There might exist a polynomial time algorithm for this. Here are some pointers:
Suppose the set of points sorted in ascending order. The intervals are also sorted in ascending order by their start time $a_i$. If not, they can be sorted in $O(n\log n)$ and $O(m\log m)$ time, respectively.
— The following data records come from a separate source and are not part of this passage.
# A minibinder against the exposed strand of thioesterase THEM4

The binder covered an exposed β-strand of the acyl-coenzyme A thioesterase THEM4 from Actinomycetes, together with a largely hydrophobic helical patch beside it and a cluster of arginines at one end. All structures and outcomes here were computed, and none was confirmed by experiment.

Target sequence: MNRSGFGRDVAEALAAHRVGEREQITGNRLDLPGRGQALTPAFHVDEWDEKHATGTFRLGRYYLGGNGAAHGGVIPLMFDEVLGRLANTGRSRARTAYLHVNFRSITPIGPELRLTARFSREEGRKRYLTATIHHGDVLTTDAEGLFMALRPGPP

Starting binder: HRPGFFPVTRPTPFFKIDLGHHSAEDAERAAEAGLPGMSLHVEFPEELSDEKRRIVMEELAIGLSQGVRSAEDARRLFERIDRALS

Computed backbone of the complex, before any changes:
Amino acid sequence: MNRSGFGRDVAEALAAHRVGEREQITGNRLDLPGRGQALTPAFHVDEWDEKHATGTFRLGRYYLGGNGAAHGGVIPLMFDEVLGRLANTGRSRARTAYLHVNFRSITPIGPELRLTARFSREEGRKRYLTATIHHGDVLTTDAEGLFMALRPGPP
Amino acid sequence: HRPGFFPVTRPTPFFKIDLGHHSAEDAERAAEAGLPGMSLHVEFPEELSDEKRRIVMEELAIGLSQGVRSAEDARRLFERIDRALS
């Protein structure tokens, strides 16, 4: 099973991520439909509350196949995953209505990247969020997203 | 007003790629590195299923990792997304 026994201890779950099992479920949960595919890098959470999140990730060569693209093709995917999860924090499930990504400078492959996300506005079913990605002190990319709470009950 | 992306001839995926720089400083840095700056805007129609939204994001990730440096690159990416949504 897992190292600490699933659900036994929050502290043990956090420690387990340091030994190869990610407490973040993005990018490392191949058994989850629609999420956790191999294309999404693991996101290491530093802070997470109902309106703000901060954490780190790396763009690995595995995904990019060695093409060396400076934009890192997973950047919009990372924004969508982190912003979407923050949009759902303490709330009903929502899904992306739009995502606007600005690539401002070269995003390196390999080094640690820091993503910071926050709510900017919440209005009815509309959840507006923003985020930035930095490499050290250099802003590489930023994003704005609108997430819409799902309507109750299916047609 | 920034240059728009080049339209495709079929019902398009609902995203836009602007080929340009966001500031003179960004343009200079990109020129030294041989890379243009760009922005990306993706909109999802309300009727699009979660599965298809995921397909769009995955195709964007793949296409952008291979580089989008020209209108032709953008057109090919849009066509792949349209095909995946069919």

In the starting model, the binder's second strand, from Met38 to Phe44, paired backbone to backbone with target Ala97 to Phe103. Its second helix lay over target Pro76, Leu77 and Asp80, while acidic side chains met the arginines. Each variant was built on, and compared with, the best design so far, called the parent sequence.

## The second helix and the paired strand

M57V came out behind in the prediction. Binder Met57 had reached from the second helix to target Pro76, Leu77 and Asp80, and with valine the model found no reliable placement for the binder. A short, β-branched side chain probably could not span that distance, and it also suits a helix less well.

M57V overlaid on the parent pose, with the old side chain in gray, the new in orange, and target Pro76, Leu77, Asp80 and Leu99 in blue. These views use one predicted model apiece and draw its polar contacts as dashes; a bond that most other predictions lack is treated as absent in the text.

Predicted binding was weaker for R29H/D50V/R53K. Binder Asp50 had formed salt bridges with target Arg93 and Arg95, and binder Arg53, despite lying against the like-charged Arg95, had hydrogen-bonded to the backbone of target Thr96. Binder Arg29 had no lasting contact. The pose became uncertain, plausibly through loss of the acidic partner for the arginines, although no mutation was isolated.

Also note that for each $i$, we have $b_i \ge a_i$ and $d_i \ge c_i$.
Now it is easy to observe that intervals in $S$ must be non-overlapping; otherwise, we can always adjust the bounds of such overlapping intervals and get a reduced cost.
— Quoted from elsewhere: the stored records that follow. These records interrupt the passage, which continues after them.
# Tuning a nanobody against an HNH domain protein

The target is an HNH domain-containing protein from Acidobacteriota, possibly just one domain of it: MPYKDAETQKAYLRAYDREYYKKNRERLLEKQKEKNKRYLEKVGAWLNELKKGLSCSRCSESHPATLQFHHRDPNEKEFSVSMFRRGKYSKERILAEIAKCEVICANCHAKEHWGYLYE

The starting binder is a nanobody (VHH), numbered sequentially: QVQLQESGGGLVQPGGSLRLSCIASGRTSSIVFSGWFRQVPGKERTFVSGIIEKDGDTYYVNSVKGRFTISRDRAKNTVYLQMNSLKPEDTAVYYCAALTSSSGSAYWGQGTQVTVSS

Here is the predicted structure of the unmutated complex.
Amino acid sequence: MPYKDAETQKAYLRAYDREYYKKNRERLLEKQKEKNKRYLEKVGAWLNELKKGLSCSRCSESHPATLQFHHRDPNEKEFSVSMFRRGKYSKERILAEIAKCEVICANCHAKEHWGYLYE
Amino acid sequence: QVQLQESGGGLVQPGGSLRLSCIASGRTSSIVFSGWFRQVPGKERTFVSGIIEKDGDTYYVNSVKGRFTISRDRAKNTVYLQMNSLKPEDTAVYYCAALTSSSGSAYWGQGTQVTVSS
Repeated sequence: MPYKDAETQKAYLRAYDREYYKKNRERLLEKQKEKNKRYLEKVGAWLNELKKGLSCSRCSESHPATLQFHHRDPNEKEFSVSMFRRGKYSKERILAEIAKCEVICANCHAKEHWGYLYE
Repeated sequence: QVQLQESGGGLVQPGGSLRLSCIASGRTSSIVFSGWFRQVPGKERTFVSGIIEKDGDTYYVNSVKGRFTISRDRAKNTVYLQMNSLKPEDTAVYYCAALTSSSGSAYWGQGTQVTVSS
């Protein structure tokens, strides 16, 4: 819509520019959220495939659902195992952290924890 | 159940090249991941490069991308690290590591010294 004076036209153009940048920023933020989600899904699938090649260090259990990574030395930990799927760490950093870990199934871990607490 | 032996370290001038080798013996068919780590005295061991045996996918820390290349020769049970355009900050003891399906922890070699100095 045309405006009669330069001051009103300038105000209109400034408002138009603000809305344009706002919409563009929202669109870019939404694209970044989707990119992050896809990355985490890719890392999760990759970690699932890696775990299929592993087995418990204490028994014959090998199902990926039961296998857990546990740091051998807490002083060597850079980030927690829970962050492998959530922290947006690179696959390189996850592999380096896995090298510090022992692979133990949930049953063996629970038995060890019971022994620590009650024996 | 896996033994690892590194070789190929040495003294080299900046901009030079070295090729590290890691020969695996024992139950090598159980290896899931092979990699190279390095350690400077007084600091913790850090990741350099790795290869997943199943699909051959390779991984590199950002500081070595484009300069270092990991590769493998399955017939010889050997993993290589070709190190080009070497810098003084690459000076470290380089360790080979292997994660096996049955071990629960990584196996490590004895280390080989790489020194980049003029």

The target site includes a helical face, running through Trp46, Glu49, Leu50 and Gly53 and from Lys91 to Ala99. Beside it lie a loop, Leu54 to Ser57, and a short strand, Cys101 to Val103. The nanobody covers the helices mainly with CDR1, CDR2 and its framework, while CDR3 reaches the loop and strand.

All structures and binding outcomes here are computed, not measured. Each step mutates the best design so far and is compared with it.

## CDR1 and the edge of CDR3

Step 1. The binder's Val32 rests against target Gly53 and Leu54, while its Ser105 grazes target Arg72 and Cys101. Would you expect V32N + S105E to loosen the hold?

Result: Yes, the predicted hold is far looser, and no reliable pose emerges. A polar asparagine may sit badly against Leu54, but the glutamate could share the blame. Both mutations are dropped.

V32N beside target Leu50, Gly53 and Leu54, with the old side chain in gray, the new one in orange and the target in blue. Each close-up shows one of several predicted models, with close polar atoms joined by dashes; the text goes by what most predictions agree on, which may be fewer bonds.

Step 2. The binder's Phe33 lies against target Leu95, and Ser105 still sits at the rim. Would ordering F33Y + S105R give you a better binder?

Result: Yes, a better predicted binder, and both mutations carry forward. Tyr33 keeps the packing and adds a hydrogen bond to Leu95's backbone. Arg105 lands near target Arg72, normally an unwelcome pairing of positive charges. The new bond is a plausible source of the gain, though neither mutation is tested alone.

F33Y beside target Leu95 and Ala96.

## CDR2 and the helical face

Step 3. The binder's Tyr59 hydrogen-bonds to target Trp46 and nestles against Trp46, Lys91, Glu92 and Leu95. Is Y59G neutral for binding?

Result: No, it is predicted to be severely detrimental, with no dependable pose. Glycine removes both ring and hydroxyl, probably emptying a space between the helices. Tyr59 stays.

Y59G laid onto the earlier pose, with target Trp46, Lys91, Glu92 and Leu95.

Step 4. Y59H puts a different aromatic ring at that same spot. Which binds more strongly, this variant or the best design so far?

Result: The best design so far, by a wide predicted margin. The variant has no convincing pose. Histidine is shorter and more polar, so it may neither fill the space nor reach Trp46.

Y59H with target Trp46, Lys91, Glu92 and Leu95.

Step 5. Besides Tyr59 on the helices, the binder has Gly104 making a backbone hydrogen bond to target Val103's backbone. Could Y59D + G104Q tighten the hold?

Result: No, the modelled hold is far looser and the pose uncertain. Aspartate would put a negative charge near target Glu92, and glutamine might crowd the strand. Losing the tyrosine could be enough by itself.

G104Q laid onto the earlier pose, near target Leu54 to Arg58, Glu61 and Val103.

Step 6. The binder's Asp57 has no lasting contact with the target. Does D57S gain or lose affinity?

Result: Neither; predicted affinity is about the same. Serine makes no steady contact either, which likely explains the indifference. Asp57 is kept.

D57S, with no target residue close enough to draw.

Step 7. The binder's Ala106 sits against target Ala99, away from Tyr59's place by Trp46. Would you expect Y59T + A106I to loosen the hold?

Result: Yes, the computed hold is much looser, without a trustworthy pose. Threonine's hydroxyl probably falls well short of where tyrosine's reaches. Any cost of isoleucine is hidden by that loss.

Also notice that, for any interval $i$, both $c_i$ and $d_i$ have to be some points $p$ and $p'$ that are covered by $[c_i,d_i] \subseteq [a_i,b_i]$.
Thus, we have $c_1 = p_1$ and $c_m = p_n$. Also keep in mind that for some interval $i$, we may have $c_i = d_i$, and thus do not contribute to the cost.
Now since $c_1$ and $d_m$ are fixed, the objective function $minimize: \sum_{i=1}^m (d_i - c_i)$ can be re written as $minimize: (d_m - c_1) - \sum_{i=1}^{m-1} (c_{i+1} - d_i)$. Which is equivalent to $maximize: \sum_{i=1}^{m-1} (c_{i+1} - d_i)$. This means we have to maximally space out the consecutive intervals.
If two intervals $[a_i,b_i]$ and $[a_{i+1},b_{i+1}]$ are partially overlapping (i.e., $a_{i+1} < b_i$), then there must be a pair of consecutive elements $p_j$ and $p_{j+1}$ in that overlap region such that $(p_{j+1} - p_j)$ is the maximum among all such possible pairs. This can be determined in polynomial time.
PS: I have not yet been able to figure out how to deal with the following case:
When two intervals $[a_i,b_i]$ and $[a_{i+1},b_{i+1}]$ are such that the latter is fully contained within the former one.
I am posting this an answer so that others may use the above facts in some nicer way to come up with a working algorithm.